Start of Block
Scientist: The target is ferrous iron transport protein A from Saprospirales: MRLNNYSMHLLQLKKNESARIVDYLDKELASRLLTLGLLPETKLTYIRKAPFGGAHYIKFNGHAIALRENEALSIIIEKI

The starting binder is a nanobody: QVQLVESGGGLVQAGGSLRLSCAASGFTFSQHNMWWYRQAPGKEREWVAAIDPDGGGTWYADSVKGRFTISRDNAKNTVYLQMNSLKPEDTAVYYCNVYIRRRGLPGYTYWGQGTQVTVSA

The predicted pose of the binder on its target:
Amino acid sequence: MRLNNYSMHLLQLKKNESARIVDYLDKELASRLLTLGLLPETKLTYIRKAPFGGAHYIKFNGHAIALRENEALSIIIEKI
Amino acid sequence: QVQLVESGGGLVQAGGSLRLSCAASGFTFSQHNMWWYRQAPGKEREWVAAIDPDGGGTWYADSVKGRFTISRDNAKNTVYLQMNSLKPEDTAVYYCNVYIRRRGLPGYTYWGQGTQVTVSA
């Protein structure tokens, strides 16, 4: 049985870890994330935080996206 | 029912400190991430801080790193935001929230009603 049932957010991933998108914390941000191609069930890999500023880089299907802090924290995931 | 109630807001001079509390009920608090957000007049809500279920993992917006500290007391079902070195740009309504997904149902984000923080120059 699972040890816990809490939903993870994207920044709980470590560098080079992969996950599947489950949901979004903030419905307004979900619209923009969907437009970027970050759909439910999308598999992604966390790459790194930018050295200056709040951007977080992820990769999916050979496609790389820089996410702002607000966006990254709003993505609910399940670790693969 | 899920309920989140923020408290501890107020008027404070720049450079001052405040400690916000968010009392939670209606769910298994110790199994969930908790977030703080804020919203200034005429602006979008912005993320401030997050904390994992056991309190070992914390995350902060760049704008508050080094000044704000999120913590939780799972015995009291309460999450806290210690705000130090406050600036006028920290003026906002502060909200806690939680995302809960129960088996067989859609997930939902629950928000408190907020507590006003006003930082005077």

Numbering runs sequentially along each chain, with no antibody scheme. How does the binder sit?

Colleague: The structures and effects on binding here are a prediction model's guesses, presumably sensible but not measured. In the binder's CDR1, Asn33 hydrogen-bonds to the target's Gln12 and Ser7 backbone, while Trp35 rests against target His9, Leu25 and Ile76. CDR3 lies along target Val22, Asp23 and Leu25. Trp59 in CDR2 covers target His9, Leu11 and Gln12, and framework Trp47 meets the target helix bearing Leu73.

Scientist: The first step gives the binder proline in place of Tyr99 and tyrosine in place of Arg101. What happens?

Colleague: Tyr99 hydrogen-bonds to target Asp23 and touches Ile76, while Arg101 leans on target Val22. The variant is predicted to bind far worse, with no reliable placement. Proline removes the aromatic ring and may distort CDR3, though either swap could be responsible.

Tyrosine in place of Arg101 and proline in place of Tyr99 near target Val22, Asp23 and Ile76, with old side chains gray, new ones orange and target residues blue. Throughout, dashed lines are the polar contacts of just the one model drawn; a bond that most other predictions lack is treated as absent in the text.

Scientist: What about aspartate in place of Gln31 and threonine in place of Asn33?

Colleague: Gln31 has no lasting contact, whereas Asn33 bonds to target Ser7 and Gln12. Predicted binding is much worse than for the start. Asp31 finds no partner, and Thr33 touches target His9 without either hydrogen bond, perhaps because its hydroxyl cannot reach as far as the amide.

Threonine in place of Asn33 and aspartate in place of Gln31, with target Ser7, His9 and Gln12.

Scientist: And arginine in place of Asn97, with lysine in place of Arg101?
End of Block
Start of Block
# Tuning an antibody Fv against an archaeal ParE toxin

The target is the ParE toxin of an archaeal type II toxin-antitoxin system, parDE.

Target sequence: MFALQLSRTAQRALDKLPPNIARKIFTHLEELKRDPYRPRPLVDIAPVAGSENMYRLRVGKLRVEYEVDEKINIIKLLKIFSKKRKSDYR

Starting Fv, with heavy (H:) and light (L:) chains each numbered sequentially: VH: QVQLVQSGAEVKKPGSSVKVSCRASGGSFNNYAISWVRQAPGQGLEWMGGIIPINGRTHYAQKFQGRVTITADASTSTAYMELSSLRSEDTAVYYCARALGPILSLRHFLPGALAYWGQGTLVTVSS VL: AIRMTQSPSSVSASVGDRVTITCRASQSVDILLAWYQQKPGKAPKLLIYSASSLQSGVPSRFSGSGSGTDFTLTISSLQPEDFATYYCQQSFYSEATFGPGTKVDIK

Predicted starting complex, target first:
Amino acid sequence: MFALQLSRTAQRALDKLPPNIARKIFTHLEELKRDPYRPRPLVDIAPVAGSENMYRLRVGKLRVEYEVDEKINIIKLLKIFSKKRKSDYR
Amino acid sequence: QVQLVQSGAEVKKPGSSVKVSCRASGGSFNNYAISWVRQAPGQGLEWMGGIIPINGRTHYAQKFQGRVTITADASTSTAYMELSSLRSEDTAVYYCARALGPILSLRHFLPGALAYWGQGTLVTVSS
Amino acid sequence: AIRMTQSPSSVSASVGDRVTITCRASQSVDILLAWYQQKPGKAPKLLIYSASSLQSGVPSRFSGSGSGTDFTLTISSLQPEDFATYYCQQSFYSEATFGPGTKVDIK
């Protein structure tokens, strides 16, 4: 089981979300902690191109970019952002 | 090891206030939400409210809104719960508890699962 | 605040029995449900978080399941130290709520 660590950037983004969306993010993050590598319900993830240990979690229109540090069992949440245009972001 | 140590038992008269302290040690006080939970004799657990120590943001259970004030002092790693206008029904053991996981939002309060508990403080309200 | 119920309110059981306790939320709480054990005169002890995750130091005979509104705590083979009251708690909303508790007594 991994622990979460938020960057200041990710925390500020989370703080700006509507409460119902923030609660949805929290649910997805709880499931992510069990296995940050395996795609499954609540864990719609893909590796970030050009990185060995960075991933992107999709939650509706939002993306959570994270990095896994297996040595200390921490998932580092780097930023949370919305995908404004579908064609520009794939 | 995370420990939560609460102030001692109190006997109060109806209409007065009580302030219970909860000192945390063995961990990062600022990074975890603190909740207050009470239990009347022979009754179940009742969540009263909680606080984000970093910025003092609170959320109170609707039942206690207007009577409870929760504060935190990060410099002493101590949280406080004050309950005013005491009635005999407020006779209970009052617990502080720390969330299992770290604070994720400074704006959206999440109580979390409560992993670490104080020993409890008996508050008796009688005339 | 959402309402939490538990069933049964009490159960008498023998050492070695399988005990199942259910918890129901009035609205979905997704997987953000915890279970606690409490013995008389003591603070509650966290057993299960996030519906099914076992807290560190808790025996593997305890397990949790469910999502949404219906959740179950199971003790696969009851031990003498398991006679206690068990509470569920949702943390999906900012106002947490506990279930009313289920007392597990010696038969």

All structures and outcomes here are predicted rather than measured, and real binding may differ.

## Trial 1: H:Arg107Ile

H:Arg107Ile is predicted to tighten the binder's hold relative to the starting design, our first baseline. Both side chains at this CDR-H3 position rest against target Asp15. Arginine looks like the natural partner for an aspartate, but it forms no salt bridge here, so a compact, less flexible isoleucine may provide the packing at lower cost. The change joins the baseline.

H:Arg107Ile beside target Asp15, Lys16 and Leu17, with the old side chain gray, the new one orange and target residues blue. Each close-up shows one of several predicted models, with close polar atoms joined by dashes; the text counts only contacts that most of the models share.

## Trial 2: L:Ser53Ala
End of Block
Description of the task ::
Working through the listing above, count every line that holds "What" and answer with the count alone.

Result for this task ::
2